Task details:
For the entries below, the expected answer is the line with "Numbering is sequential", the line with "## R103S, I105L and D112E", and every line between them, exactly as written, and nothing more.

Records supplied:
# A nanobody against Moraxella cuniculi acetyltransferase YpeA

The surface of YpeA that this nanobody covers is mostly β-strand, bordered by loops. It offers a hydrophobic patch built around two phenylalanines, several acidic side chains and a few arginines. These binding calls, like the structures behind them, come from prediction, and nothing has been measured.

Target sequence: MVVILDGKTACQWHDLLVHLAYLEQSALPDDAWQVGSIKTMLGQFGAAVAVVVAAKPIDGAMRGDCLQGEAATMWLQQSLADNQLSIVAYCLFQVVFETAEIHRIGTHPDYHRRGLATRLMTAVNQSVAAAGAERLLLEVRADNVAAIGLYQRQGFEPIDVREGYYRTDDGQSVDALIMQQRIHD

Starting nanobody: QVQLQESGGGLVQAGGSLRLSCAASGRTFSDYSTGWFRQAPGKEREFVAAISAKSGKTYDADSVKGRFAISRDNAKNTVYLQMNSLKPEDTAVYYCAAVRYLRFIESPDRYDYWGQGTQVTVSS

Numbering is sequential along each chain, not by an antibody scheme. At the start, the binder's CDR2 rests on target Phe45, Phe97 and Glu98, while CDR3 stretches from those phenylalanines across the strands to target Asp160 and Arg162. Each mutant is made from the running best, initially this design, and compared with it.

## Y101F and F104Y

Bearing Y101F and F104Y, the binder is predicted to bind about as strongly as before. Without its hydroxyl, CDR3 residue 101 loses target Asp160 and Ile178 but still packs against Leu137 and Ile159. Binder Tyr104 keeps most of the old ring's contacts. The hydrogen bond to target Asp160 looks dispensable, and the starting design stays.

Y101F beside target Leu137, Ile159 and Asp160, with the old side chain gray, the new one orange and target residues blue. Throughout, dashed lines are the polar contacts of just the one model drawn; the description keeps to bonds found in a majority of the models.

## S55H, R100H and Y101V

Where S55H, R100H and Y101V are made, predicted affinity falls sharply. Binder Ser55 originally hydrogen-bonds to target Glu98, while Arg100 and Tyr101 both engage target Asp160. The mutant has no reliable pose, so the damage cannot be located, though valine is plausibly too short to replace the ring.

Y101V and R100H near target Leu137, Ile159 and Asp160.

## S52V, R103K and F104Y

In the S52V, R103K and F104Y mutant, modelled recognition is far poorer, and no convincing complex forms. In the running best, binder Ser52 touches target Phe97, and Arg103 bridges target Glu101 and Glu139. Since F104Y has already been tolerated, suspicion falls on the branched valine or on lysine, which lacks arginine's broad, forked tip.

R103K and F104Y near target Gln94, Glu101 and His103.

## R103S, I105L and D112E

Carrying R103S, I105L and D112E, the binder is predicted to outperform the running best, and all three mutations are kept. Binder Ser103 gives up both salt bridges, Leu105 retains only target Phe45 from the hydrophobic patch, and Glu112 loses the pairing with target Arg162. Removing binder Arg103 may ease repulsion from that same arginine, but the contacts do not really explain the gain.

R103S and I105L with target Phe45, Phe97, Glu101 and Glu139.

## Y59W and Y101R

...

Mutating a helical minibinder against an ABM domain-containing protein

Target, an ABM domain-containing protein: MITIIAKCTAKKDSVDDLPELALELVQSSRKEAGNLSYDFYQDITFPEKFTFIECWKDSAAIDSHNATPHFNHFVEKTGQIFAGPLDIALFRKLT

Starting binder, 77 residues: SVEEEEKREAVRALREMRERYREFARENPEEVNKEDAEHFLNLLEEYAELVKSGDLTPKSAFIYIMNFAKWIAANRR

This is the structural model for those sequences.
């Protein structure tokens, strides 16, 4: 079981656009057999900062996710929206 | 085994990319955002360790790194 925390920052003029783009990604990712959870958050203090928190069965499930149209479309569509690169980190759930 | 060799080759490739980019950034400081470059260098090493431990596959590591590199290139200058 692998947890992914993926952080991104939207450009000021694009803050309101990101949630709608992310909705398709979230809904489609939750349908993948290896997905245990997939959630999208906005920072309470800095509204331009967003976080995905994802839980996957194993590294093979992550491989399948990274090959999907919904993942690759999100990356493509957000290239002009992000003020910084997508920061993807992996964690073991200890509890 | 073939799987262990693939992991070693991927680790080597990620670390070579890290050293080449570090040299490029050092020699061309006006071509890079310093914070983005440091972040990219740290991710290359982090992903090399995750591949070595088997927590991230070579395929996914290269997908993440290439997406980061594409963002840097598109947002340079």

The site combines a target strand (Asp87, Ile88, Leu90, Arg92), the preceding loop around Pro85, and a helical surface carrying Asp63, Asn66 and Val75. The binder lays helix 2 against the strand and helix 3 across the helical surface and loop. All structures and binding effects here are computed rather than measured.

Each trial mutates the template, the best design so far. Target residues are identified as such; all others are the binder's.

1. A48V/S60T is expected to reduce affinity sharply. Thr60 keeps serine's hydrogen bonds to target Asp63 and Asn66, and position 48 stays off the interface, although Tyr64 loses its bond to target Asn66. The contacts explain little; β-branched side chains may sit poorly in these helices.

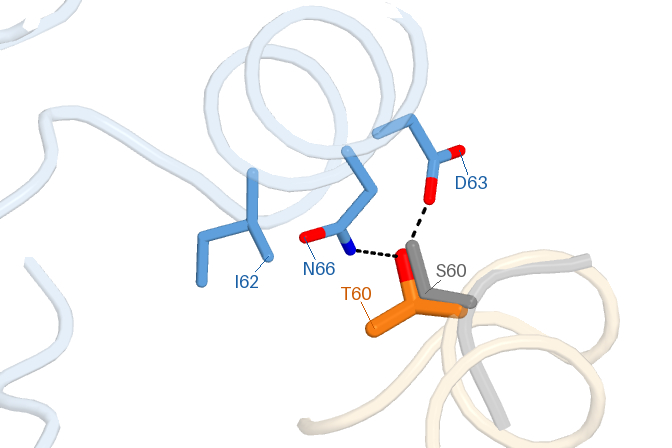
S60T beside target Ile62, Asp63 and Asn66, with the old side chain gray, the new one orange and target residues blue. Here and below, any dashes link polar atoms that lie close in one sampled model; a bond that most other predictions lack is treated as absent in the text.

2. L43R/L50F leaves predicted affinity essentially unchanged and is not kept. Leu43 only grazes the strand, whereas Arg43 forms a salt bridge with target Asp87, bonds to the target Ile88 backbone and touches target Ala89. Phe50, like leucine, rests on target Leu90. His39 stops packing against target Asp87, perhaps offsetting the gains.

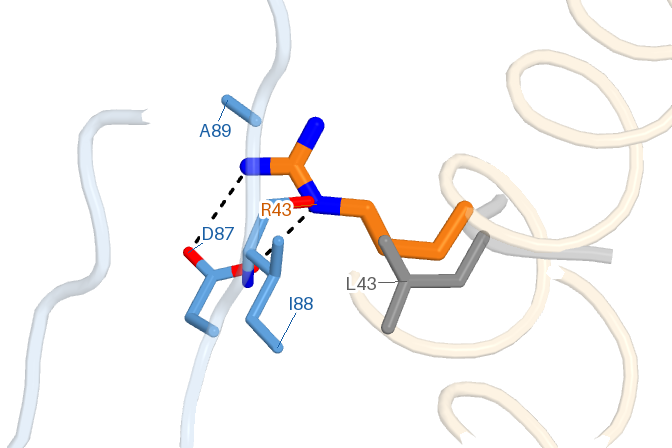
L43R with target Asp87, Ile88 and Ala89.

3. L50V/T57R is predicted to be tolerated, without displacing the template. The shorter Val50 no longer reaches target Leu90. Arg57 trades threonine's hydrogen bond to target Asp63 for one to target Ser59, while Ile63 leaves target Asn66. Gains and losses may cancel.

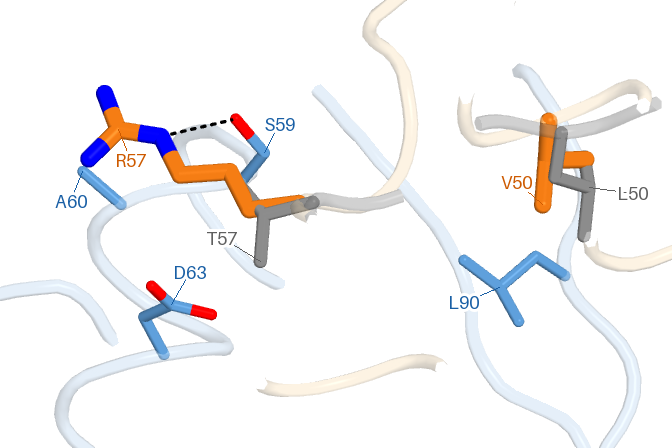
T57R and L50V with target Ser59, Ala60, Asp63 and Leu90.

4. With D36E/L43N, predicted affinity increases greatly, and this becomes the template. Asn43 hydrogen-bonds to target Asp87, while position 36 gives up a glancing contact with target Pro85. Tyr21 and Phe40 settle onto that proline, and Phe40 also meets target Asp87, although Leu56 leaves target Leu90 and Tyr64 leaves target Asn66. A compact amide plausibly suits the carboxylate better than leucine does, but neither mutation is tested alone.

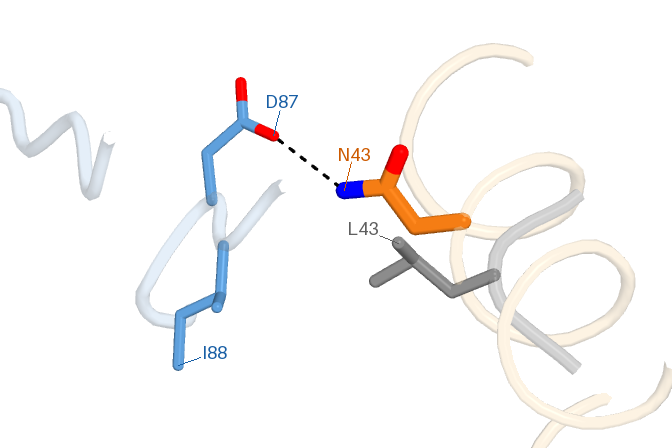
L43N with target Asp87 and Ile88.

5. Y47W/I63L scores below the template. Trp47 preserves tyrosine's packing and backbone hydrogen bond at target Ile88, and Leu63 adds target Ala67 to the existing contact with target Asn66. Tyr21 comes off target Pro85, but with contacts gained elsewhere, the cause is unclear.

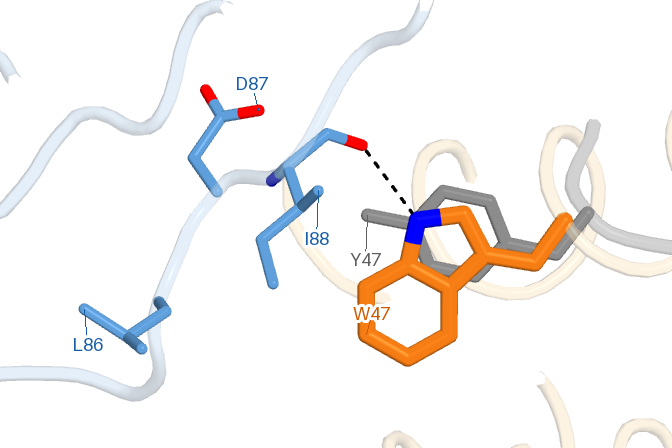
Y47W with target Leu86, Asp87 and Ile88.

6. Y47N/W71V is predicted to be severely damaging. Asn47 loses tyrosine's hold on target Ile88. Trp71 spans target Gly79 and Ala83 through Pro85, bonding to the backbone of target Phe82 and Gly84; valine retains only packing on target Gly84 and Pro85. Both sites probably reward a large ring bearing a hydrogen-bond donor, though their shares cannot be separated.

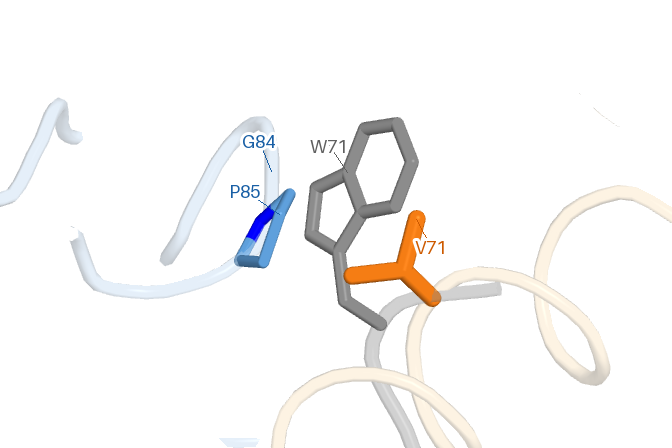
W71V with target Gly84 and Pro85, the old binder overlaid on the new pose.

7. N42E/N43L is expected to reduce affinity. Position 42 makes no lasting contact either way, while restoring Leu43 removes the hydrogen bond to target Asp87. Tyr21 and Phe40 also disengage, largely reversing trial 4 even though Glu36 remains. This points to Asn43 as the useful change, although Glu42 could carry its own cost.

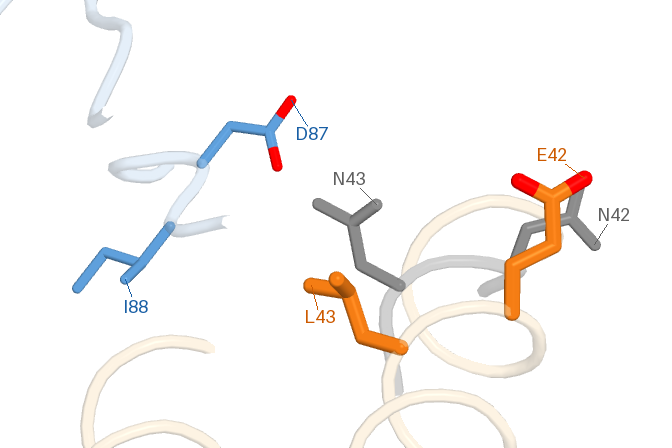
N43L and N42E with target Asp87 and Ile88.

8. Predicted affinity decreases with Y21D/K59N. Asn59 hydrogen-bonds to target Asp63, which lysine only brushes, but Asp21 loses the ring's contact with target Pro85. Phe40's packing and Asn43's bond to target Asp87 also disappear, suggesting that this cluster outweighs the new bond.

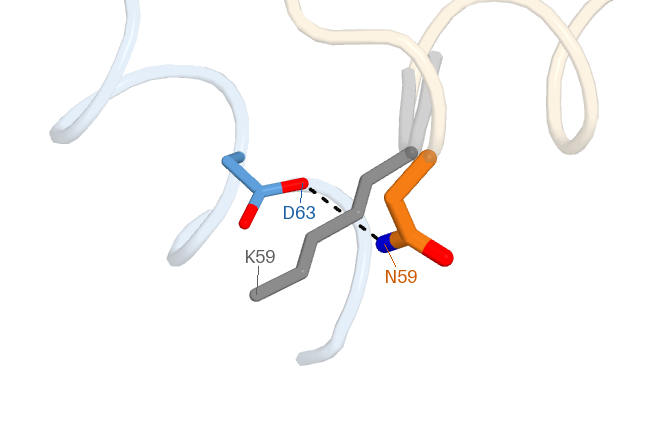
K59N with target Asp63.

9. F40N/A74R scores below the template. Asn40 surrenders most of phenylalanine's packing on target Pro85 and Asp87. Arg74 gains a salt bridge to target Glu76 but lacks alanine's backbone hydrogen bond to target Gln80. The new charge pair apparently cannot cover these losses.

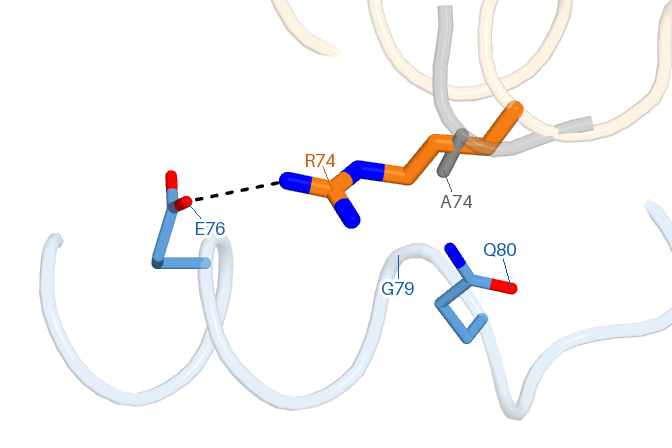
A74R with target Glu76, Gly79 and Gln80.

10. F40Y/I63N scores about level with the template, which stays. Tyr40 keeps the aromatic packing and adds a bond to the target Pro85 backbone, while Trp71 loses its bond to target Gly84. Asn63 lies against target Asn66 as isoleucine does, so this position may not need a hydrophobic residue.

Response to the task:
Numbering is sequential along each chain, not by an antibody scheme. At the start, the binder's CDR2 rests on target Phe45, Phe97 and Glu98, while CDR3 stretches from those phenylalanines across the strands to target Asp160 and Arg162. Each mutant is made from the running best, initially this design, and compared with it.

## Y101F and F104Y

Bearing Y101F and F104Y, the binder is predicted to bind about as strongly as before. Without its hydroxyl, CDR3 residue 101 loses target Asp160 and Ile178 but still packs against Leu137 and Ile159. Binder Tyr104 keeps most of the old ring's contacts. The hydrogen bond to target Asp160 looks dispensable, and the starting design stays.

Y101F beside target Leu137, Ile159 and Asp160, with the old side chain gray, the new one orange and target residues blue. Throughout, dashed lines are the polar contacts of just the one model drawn; the description keeps to bonds found in a majority of the models.

## S55H, R100H and Y101V

Where S55H, R100H and Y101V are made, predicted affinity falls sharply. Binder Ser55 originally hydrogen-bonds to target Glu98, while Arg100 and Tyr101 both engage target Asp160. The mutant has no reliable pose, so the damage cannot be located, though valine is plausibly too short to replace the ring.

Y101V and R100H near target Leu137, Ile159 and Asp160.

## S52V, R103K and F104Y

In the S52V, R103K and F104Y mutant, modelled recognition is far poorer, and no convincing complex forms. In the running best, binder Ser52 touches target Phe97, and Arg103 bridges target Glu101 and Glu139. Since F104Y has already been tolerated, suspicion falls on the branched valine or on lysine, which lacks arginine's broad, forked tip.

R103K and F104Y near target Gln94, Glu101 and His103.

## R103S, I105L and D112E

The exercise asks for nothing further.